Data excerpts:
<<<<

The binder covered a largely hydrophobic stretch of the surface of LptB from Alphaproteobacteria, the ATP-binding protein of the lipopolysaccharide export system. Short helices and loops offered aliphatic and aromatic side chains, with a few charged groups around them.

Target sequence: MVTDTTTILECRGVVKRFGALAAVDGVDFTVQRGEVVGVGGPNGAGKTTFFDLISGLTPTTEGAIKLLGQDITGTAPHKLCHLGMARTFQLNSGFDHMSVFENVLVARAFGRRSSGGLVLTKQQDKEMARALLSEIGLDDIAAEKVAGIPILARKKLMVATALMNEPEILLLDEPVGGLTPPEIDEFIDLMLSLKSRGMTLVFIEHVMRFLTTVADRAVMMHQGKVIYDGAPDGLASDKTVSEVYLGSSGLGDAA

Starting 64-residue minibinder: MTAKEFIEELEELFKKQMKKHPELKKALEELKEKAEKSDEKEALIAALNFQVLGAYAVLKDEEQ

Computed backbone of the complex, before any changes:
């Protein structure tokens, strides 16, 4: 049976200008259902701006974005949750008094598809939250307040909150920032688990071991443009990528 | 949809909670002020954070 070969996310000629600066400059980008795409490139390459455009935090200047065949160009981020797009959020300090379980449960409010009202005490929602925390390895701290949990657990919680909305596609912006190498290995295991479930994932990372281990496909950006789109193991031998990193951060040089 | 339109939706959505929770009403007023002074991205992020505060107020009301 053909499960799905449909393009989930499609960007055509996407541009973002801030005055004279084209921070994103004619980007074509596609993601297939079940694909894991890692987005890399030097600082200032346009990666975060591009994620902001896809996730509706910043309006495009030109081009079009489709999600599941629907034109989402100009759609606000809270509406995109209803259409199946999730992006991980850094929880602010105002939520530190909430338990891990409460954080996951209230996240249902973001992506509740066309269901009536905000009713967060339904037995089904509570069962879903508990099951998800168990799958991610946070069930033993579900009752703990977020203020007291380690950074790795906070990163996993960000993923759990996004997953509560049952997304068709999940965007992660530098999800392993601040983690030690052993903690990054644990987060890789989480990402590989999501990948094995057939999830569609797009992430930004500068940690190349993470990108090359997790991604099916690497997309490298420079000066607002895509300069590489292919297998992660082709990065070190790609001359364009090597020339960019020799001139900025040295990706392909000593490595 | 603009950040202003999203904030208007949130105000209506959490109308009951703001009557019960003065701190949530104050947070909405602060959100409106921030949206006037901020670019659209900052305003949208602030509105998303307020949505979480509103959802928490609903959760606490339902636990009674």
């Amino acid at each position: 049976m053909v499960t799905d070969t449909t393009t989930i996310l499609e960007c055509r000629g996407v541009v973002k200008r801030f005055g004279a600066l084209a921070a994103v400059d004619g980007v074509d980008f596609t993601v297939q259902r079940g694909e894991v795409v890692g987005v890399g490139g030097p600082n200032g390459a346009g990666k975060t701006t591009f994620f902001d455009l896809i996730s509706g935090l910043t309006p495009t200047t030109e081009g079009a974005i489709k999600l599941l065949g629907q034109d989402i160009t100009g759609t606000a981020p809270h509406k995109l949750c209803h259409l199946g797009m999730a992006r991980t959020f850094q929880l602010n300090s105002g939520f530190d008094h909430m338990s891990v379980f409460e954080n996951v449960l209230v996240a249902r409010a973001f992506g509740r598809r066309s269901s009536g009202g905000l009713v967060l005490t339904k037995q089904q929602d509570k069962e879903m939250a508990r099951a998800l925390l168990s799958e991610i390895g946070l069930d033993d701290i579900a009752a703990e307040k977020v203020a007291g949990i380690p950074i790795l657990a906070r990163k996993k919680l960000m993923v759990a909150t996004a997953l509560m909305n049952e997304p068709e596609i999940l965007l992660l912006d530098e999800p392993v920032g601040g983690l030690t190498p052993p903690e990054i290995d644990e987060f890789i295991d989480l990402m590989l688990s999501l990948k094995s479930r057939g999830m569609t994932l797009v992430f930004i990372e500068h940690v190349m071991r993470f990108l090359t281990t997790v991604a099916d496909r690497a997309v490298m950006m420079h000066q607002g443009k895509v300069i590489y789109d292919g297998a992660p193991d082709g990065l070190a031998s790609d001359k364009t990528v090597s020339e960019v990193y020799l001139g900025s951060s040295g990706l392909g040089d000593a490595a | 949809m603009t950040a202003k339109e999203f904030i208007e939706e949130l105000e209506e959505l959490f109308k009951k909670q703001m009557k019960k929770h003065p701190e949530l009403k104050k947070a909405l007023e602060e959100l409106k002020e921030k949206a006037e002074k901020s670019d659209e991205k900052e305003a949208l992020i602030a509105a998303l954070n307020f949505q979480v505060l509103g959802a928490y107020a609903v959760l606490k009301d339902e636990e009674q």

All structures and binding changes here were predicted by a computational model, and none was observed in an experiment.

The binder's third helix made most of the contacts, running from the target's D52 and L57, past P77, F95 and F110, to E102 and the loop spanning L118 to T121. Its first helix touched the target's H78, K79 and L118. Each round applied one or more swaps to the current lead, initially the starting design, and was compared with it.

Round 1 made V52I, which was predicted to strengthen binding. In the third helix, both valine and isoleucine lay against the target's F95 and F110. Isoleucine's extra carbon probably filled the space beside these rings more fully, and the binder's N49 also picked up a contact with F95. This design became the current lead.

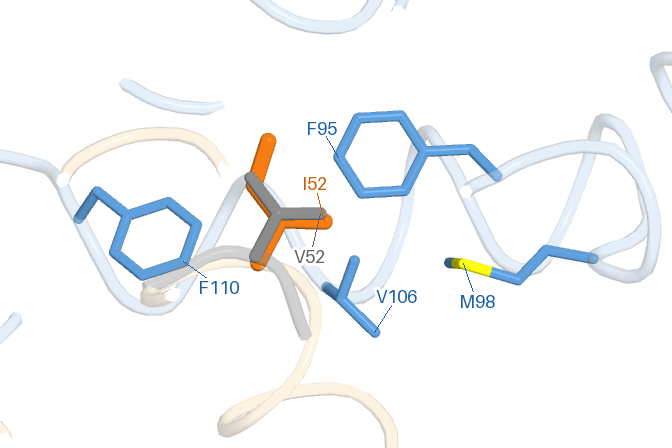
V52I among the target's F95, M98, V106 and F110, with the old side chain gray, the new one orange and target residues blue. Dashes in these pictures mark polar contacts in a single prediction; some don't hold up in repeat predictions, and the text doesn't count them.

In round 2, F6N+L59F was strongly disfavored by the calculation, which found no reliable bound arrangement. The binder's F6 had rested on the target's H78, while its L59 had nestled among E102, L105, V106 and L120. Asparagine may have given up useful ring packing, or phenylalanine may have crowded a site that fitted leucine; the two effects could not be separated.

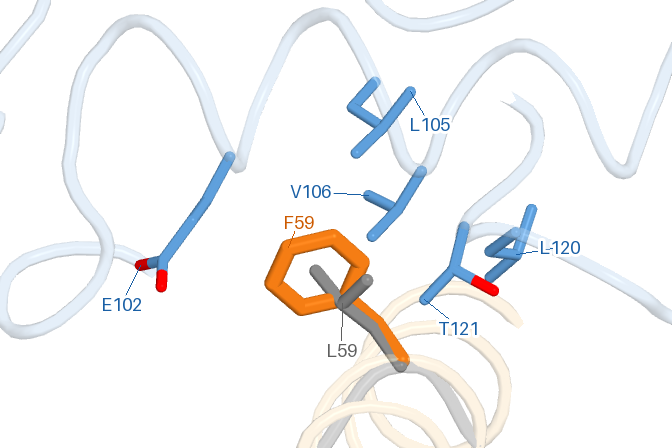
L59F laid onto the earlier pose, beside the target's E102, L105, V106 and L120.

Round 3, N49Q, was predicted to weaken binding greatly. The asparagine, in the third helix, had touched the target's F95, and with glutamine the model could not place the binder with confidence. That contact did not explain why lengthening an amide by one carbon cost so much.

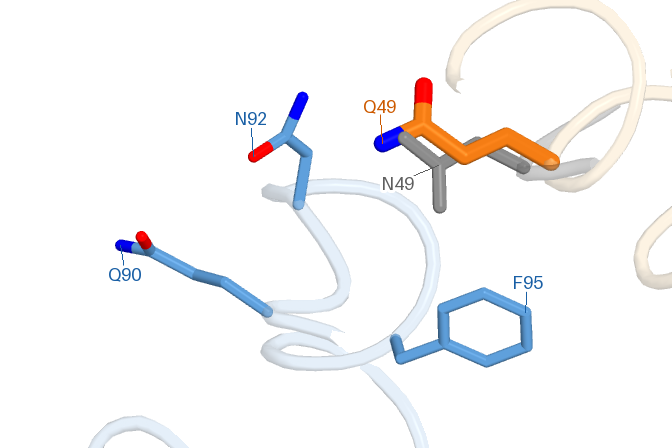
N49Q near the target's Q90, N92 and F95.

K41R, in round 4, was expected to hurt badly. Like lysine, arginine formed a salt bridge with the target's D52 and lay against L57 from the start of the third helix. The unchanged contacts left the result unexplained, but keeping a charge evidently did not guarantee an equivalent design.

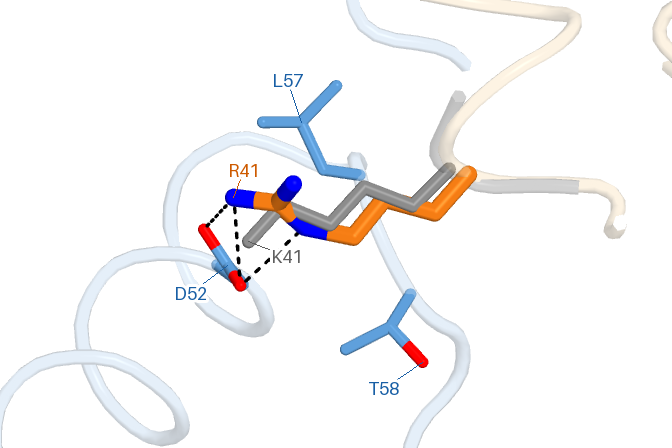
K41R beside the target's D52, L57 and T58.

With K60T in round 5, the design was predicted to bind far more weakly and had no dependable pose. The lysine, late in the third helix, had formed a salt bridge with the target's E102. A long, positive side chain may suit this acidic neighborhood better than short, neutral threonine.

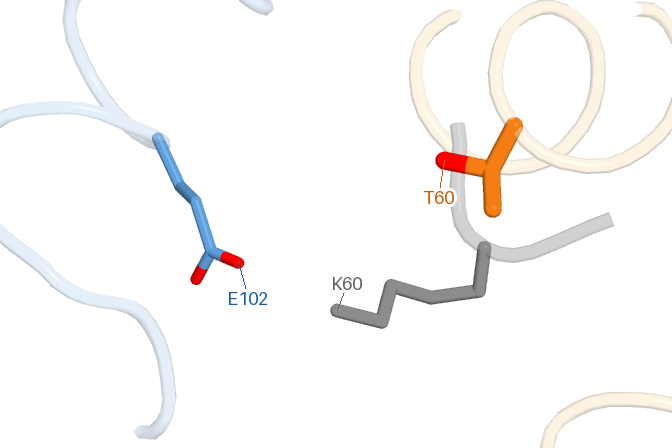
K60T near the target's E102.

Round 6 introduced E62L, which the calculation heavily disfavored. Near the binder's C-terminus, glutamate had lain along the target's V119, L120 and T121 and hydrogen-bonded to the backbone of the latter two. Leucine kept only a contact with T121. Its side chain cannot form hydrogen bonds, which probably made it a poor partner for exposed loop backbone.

>>>>

Assigned task:
The lines to copy run from the start of the records above through the line holding "Computed backbone of"; give them exactly, both ends included, and nothing else.

Answer space:
The binder covered a largely hydrophobic stretch of the surface of LptB from Alphaproteobacteria, the ATP-binding protein of the lipopolysaccharide export system. Short helices and loops offered aliphatic and aromatic side chains, with a few charged groups around them.

Target sequence: MVTDTTTILECRGVVKRFGALAAVDGVDFTVQRGEVVGVGGPNGAGKTTFFDLISGLTPTTEGAIKLLGQDITGTAPHKLCHLGMARTFQLNSGFDHMSVFENVLVARAFGRRSSGGLVLTKQQDKEMARALLSEIGLDDIAAEKVAGIPILARKKLMVATALMNEPEILLLDEPVGGLTPPEIDEFIDLMLSLKSRGMTLVFIEHVMRFLTTVADRAVMMHQGKVIYDGAPDGLASDKTVSEVYLGSSGLGDAA

Starting 64-residue minibinder: MTAKEFIEELEELFKKQMKKHPELKKALEELKEKAEKSDEKEALIAALNFQVLGAYAVLKDEEQ

Computed backbone of the complex, before any changes:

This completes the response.